Отцу сказали в тот же вечер.
Он выслушал стоя, у окна, спиной ко всем, и молчал секунд десять.
— Ну, — сказал он. — Белок. И что теперь?
— Теперь режим, ваше величество. Покой, тепло, стол без мяса и без соли…
— Без соли, — повторил отец.
Он обернулся, и лицо у него было почти весёлое.
— Знаешь, Миша, — сказал он, — я твоего Кузьму Липатовича обидел. Он мне в прошлом году кашу свою присылал, я поел и сказал, что соли мало.
* * *
Консилиум собрали в Петербурге, второго октября.
Собирал его Миша, и это была самая тяжёлая организационная работа за два года — тяжелее холеры, тяжелее ревизии, тяжелее всего.

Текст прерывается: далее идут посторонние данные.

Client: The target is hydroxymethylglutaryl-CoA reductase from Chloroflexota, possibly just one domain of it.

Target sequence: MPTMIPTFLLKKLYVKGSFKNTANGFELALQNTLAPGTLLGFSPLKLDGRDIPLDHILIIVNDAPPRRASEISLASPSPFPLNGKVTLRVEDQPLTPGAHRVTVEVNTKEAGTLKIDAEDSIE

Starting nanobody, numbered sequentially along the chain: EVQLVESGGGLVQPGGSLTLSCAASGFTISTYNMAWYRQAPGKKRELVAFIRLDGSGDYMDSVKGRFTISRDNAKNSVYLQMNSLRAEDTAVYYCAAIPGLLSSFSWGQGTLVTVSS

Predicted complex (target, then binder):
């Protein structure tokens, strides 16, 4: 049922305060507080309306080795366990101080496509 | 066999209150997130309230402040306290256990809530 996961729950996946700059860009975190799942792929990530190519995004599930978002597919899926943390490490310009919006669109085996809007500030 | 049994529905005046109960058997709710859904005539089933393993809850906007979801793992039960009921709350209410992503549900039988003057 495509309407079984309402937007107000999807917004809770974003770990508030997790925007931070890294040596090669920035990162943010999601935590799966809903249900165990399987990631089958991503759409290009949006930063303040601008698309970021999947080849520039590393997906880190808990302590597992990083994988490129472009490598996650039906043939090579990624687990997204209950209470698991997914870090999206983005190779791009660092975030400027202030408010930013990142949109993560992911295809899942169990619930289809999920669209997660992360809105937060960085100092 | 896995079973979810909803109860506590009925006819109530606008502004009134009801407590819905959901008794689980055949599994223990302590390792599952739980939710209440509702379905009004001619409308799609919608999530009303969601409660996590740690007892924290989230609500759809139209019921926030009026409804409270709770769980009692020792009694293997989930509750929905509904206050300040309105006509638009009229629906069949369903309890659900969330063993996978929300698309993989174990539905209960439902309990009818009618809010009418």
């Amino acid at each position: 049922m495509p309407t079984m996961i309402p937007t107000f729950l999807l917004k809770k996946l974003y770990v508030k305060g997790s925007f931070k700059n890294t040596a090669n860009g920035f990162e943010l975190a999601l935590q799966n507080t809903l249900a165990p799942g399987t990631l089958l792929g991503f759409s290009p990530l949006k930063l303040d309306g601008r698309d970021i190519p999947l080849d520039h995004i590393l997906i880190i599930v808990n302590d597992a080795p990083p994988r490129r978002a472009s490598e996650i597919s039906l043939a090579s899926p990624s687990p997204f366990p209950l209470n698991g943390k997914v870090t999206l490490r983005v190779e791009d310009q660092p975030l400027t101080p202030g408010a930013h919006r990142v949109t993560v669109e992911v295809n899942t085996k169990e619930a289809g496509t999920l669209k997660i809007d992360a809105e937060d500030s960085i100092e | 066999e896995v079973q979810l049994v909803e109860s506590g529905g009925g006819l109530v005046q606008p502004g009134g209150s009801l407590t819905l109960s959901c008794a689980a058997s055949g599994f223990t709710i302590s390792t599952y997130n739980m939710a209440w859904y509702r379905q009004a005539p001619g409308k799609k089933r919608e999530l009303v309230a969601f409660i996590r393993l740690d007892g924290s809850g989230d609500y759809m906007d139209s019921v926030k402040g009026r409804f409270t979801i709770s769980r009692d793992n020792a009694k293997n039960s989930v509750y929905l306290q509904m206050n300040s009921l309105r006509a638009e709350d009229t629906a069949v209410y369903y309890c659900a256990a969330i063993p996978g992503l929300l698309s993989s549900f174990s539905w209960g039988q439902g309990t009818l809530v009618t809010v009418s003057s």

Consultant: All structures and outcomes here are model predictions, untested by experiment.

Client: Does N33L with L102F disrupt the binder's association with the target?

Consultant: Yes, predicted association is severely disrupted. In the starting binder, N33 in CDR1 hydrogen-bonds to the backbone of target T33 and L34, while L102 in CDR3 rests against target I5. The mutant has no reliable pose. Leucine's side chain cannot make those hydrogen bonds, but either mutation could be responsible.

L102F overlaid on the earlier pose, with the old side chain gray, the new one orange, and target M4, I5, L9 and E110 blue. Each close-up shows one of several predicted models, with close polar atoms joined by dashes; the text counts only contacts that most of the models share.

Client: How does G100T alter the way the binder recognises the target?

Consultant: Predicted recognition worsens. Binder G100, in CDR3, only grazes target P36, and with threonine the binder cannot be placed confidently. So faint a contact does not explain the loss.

Он поставил четыре условия и на всех четырёх настоял.
Первое: единый журнал. Одна книга, одни и те же графы, записывает один человек, а не каждый в свою тетрадь. Вес, отёки, количество мочи за сутки, белок, давление, пульс, сон, чем кормили и что принимал.

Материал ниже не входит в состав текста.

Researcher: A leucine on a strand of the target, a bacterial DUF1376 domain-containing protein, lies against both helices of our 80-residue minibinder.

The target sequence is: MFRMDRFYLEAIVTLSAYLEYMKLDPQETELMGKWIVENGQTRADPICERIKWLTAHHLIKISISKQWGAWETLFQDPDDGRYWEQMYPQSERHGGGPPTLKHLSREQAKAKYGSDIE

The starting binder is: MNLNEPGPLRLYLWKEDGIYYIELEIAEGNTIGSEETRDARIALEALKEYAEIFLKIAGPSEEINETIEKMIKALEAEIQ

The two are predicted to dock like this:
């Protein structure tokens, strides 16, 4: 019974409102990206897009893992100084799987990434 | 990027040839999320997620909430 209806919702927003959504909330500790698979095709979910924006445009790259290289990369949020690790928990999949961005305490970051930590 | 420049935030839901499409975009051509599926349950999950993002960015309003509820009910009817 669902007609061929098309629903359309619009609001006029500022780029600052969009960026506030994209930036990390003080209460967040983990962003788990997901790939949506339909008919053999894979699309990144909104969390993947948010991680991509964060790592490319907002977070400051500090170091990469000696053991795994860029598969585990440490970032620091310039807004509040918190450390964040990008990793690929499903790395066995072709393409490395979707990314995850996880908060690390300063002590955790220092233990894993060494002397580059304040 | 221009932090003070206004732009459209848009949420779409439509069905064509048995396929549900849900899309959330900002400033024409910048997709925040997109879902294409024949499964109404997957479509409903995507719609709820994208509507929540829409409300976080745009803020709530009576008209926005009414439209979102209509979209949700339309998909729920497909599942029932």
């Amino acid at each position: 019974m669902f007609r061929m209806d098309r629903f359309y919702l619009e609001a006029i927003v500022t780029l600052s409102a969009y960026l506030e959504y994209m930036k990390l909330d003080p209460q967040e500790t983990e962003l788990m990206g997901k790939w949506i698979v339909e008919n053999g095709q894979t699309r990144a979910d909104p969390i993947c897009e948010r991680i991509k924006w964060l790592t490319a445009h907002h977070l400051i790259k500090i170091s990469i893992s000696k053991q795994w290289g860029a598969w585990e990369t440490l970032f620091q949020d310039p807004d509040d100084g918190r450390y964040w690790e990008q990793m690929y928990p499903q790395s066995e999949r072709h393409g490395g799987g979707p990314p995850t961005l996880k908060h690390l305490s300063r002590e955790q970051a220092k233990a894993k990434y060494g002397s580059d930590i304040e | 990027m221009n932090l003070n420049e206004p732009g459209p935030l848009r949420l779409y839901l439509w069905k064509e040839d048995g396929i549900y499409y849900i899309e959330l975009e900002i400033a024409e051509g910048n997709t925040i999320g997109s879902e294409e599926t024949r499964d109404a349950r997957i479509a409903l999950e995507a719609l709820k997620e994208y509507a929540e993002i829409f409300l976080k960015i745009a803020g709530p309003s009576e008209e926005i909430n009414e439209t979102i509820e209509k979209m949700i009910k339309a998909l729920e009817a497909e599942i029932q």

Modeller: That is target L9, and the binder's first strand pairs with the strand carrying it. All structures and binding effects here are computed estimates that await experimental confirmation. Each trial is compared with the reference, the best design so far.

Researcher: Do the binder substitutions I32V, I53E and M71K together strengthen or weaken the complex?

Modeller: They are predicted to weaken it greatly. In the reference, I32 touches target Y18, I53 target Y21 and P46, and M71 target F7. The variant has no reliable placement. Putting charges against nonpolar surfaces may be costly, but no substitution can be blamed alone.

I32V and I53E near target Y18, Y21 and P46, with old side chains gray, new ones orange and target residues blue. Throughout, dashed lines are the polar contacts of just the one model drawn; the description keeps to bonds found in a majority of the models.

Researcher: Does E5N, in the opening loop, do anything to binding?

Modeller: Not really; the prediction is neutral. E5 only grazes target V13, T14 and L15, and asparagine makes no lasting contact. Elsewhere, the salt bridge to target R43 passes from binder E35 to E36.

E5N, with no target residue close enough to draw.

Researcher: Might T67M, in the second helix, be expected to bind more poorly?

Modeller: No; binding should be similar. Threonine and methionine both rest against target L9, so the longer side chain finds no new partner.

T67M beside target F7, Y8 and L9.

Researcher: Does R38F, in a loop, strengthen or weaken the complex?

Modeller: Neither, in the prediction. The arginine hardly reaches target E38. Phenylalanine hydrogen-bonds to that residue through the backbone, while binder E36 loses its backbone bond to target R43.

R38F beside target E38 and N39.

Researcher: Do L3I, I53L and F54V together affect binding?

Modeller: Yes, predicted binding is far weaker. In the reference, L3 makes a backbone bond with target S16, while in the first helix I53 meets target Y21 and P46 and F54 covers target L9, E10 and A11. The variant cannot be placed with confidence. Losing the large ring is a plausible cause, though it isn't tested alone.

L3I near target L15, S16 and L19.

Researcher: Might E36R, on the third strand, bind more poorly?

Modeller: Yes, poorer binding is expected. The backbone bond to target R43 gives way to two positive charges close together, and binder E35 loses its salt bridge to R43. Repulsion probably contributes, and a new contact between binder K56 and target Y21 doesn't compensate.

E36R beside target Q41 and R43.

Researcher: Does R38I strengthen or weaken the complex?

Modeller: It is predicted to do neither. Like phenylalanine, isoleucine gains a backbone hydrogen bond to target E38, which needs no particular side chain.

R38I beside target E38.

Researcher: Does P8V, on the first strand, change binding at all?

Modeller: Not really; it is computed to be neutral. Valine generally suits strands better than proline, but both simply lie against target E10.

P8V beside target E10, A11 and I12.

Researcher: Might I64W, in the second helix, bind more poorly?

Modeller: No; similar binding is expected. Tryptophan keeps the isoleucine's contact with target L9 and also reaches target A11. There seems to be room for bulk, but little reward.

— Ваше высочество, это неудобно, — сказал профессор из Военно-медицинской академии.
— Это неудобно, — согласился Миша. — А удобно у нас с марта, и вот что вышло.
Второе: разделять наблюдение и мнение. В левом столбце — что видели. В правом — что об этом думают, с именем того, кто думает.
Третье: после всякого назначения записывать, что изменилось, через какой срок и в какую сторону. Не «состояние улучшилось», а числа.
Четвёртое было самое трудное, и Миша готовил его неделю.
— Мне нужно независимое мнение. Человек, который не лечит и не лечил, который не увидит больного и не будет знать, кто он.
— То есть как не будет знать?
— Ему пошлют выписку без имени, — сказал Миша. — Возраст, вес, рост, наблюдения, числа. Без фамилии, без звания и без указания, что это государь.
В комнате стало тихо.
— Зачем? — спросил лейб-медик.
— Затем, что вы все трое знаете, кого лечите, — сказал Миша. — И это вам мешает. Вы будете осторожнее, чем нужно. Вы будете смягчать. Вы уже смягчаете, я слышу.
Профессор из Академии покраснел.
— Ваше высочество, вы обвиняете нас…
— Я вас не обвиняю. Я бы делал то же самое. Всякий делает.
Он положил руку на журнал.
— Я два года занимаюсь тем, что цифра, собранная тем, кто за неё отвечает, — не цифра. И мне это объяснил не врач, а статистик, и объяснил в мае девяносто второго года.
Выписку составили в тот же вечер, без имени, и послали двоим: в Москву и в Берлин.
Немец ответил через девять дней и ответил тем же, что говорили в Петербурге, только суше и без утешений.
Московский ответил через шесть.
Он не согласился с петербургскими в одном пункте — в том, что касалось питья, — и написал об этом резко, потому что не знал, кому пишет.
Именно эта резкость и оказалась потом полезной.
* * *
Спорили тринадцатого октября, три часа, и Миша впервые за два года почти ничего не понимал из спора по существу.
Он понимал другое.
Он понимал, что из четверых говорящих двое ссылаются на случаи из своей практики, один — на литературу, и никто из четверых не может сказать, сколько было тех случаев и чем они кончились.
— Профессор, вы говорите, что видели улучшение при таком режиме.
— Видел. Неоднократно.
— Сколько раз?
Профессор запнулся.
— Ваше высочество, я не веду счёта…
— Приблизительно.
— Полагаю, случаев десять или двенадцать.
— За сколько лет?
— За двадцать пять.
— А сколько всего таких больных вы за двадцать пять лет видели?
Молчание длилось долго.
— Много, — сказал профессор.
— Вот, — сказал Миша.
Он сказал это без всякого торжества, очень устало, и потом жалел, что сказал вообще.